[摘要] 空間正義作為批判社會理論“空間轉向”的一個積極成果,日益成為社會和政治行動的目標、人們進行理論和經驗分析的工具。空間正義不僅包含空間生產、分配、占有、使用過程的正義性,也包含人從自身生存環境出發對所在空間本身的價值判斷。將正義的價值理念納入空間分析時,文化必然成為其必不可少的判斷依據,一個充滿文化的空間才是體現人本的、彰顯人道的,也才符合人類之正義價值。
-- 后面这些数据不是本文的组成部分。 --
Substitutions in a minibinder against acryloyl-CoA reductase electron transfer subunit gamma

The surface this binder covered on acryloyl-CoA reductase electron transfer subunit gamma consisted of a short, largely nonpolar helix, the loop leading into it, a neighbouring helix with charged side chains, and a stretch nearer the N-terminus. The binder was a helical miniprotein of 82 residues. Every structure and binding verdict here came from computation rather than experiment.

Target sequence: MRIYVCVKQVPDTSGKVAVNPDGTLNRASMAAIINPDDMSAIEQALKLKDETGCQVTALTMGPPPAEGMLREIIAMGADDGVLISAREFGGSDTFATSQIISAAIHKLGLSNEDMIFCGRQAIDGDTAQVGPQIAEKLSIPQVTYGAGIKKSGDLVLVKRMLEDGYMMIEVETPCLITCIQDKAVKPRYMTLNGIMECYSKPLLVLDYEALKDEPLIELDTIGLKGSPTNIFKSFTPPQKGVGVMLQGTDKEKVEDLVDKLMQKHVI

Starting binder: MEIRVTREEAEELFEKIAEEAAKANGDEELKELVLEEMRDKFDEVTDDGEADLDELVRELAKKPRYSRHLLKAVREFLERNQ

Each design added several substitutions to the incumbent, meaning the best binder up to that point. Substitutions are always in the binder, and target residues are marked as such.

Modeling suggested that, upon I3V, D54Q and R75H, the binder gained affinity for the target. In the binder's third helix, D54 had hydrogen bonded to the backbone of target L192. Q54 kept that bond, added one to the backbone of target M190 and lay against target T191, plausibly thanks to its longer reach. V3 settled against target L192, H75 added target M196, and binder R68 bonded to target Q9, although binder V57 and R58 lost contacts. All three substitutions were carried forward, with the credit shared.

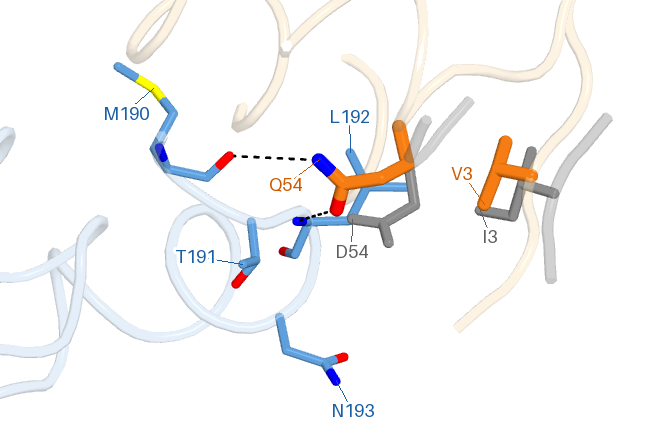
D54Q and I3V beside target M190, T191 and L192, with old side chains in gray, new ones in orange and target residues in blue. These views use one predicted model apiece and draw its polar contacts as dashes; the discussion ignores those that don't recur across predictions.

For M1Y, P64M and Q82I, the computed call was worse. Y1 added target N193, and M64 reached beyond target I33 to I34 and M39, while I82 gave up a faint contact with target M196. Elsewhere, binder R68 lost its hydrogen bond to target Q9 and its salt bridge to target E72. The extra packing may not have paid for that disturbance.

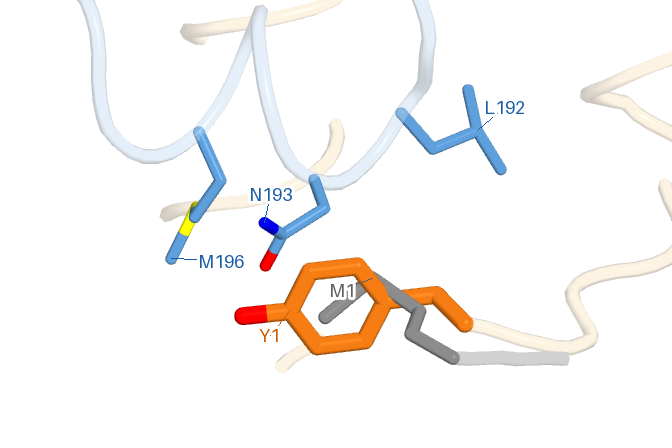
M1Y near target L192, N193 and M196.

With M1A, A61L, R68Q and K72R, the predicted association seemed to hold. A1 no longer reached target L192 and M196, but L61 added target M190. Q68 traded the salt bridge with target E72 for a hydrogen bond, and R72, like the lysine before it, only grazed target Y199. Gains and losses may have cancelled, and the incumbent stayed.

現階段,貧困地區公共圖書館服務的缺位集中體現其空間正義的缺失。發揮好政府的戰略性推動作用,尊重農村文化發展的內在規律,推動城鄉文化的融合發展是貧困地區實現空間正義價值的文化之路。
[關鍵詞]空間正義 文化扶貧 貧困地區 公共圖書館
[中圖分類號] G250 [文獻標識碼]B
從茹毛飲血的生存到現代化的生活,人類因需要而不斷激發前進、探索、發展的動力,也因需要的不斷滿足而日益文明發達、正義理性。人在誕生之初就不像其他動物那樣具有某種適應自然世界的特定功能,這種看似天生的弱點卻給了人無限的自由與可能性,也創造了人復雜而多樣化的需要。文化是人創造的屬人世界,它既體現了人的創造性,也是人的本質性需要,同時又對人施加著超越自然世界的影響;人創造了文化,同時又被文化所塑造,進而成為一種文化性的存在。人所生存的空間本身并不天然具有屬人的文化性,需要賦予其一定的文化意義,以便滿足人文化性存在的需要。從群居山洞到組成部落,從形成村莊到建設城市,從散亂雜居到創建社區,再到圖書館、博物館、美術館、體育館、大型廣場、購物街區、休閑場所等各種獨具特色的人造文化空間的建構,使人無時無刻不浸潤在文化的滋養中,彰顯著人的生活品位和生命的高度。然而,當都市文化空間的版圖日益擴展和繁榮,都市人享受著豐富的文化大餐時,廣大的農村貧困地區卻因長期的城鄉二元體制以及城市化大潮的擠壓而不得不經歷著空心化、邊緣化的現實,傳統鄉土文化的根脈呈現日趨衰亡的跡象,一些邊遠貧困地區社區建設落后,甚至完全沒有基本的公共文化服務和設施,基本文化權利難以保障。從倫理學角度看,這樣的生存空間是違背人倫、不道德的,借用人文地理學的概念來說就是一種“空間不正義”。近年來,國家制定實施了一系列文化扶貧戰略,為實現貧困地區公共文化服務的跨越式發展提供了保障,這將有利于促進貧困地區空間正義價值目標的實現。
1空間正義內涵
二戰以前,以赫特納、哈特向為代表的區域學派繼承和發揚了自康德以來將地理學視為一門“空間”科學的傳統,其空間涵義是“被填充的容器”,而1950、1960年代興起的實證主義地理學以及在此影響下的城市地理學研究范式,實際上都是一種“物化”(fetishism)的空間理論,它盡量避免對空間的價值判斷,因而忽視了塑造“空間”的個體以及政治和社會關系。法國思想大師列斐伏爾對空間理論研究做出開創性貢獻,其“空間生產理論”將以往習以為常的認識論邏輯“空間中的生產”推向“空間本身的生產”,使“空間”從“幕后”走到“臺前”,引發對空間認識論的深刻反思。在他看來,傳統的城市是市民的作品,它是由生活在其中的居民的日常行為和工作造就并加以調整的獨特性空間,意味著一種參與和不斷地創造性地改變城市;而現代的城市是一件產品,是格式化、標準化的東西,是大規模現代化和工業化的結果,意味著權力和資本主導下的空間控制。空間成為一種統治工具,讓空間服從權力,通過空間和技術來管理整個社會,并由此提出城市的權利概念。作為現代社會發展集中體現的城市空間,囊括了社會政治、經濟、文化在內的所有要素,通過對城市空間生產的控制,可以實現對所有要素的配置,列斐伏爾將城市的權利界定為“居民控制空間社會生產的權利”,不僅將空間認識論從空間中的生產引向空間本身的生產,而且將正義的理念滲透其中。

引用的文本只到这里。